En 1953, le Rabbi de Loubavitch demanda à Reb Ber’l de prendre la direction de l’école de jeune filles Beth Rivka située à Yerres. Le grand épisode de sa vie s’engagea pour les cinquante années à venir qui allaient épanouir la sève puisée dans le sacrifice de soi. Si les « anciennes de Beth Rivka » se comptent aujourd’hui par milliers à travers la planète – voire se rejoignent sur Facebook – le défi d’alors était immense. Les jeunes filles étaient pour la plupart issues de familles de rescapés et ensuite,de réfugiés du Maroc ou autres avec lesquelles elles n’avaient quasiment pas de lien pendant les 6 à 8 ans qu’elles passaient dans l’institution. Reb Ber’l et son épouse s’investirent alors corps et âme pour leur assurer une éducation juive rigoureuse, et leur bienveillance ne se démentait pas lorsqu’il fallait leur trouver un conjoint et leur assurer un mariage décent.
Un principe pédagogique fondamental inspiré à Reb Ber’l par des lettres reçues du Rabbi et qu’il livra à ses professeurs consistait à maintenir des rapports affables avec les élèves et d’éviter de les renvoyer. Il s’agissait même de donner des responsabilités aux élèves dissipées afin de les inciter à se remettre en question et à s’améliorer.

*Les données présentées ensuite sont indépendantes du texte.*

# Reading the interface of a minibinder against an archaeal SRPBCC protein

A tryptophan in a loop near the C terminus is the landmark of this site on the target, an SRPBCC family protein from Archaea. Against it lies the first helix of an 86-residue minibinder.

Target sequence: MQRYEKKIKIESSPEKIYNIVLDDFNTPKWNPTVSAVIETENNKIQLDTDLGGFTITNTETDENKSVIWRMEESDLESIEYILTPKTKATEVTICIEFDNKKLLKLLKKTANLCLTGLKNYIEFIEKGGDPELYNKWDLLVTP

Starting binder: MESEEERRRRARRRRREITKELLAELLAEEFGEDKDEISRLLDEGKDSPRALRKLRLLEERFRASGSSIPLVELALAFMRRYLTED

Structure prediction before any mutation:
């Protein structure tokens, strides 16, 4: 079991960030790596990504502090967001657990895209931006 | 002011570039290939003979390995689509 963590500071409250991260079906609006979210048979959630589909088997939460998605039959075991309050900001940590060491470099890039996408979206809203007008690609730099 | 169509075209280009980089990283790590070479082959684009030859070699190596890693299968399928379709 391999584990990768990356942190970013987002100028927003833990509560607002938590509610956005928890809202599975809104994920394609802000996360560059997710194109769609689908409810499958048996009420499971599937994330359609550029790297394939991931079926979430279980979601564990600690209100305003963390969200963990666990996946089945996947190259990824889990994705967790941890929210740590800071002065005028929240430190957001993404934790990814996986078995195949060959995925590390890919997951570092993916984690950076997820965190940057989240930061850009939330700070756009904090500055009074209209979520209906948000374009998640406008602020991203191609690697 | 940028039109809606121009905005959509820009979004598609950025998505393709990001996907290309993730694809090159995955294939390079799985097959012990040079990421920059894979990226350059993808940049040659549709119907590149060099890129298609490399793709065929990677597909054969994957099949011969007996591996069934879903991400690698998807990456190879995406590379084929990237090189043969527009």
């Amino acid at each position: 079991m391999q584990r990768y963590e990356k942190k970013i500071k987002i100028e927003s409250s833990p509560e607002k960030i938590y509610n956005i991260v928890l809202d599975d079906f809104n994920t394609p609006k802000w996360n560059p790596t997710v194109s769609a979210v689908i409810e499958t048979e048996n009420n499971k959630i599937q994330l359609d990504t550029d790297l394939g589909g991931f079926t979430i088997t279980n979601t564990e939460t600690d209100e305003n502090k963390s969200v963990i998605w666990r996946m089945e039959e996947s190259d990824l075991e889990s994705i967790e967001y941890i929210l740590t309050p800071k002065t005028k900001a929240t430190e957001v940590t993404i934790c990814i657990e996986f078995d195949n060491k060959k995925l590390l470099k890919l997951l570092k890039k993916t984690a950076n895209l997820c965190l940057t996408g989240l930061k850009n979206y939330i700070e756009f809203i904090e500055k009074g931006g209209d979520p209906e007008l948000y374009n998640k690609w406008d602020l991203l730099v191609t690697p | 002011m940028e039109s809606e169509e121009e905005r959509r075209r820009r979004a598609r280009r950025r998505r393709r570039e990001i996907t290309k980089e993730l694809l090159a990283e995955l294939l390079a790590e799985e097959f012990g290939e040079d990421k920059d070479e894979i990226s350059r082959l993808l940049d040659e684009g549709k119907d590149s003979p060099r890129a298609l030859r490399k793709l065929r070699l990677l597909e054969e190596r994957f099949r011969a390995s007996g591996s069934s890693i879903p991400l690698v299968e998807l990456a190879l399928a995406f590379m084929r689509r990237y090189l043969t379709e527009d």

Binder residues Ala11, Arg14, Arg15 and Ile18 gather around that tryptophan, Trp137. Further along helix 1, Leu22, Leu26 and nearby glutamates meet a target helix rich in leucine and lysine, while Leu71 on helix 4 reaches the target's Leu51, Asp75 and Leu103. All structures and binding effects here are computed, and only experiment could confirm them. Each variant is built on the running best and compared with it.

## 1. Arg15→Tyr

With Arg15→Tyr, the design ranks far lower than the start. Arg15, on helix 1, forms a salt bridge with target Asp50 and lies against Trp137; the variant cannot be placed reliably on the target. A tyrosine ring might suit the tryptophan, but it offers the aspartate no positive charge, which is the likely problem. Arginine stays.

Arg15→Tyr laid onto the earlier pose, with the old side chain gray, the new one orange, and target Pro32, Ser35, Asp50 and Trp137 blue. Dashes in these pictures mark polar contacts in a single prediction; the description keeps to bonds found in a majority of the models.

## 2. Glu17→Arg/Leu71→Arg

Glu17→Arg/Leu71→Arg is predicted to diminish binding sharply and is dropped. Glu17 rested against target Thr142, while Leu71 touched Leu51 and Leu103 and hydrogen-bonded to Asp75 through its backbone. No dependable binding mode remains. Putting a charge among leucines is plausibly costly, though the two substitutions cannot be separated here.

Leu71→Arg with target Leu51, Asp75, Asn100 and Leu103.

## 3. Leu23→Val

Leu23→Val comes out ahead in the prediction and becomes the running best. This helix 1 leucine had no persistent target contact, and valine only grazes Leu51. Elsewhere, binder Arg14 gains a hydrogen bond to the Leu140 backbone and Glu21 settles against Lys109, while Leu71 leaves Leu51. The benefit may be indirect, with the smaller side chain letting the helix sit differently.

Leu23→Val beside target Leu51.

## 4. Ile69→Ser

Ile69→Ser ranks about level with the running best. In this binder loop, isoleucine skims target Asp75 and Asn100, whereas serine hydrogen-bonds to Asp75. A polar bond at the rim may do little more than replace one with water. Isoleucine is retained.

Cette savante alchimie de douceur, d’érudition et de bienveillance imprégnèrent Beth Rivka jusqu’à ce jour, d’un esprit qui fit dire un jour au député-maire de Yerres dans l'Essonne qu’il eût aimé voir de nombreuses institutions républicaines éducatives comme celle-ci.*
Schlomoh Brodowicz
*Aujourd'hui Beth Rivkah inspirée par le magnifique exemple de Rav Gurevitch zts'l, est un réseau de plusieurs structures éducatives réunissant prés de 700 élèves.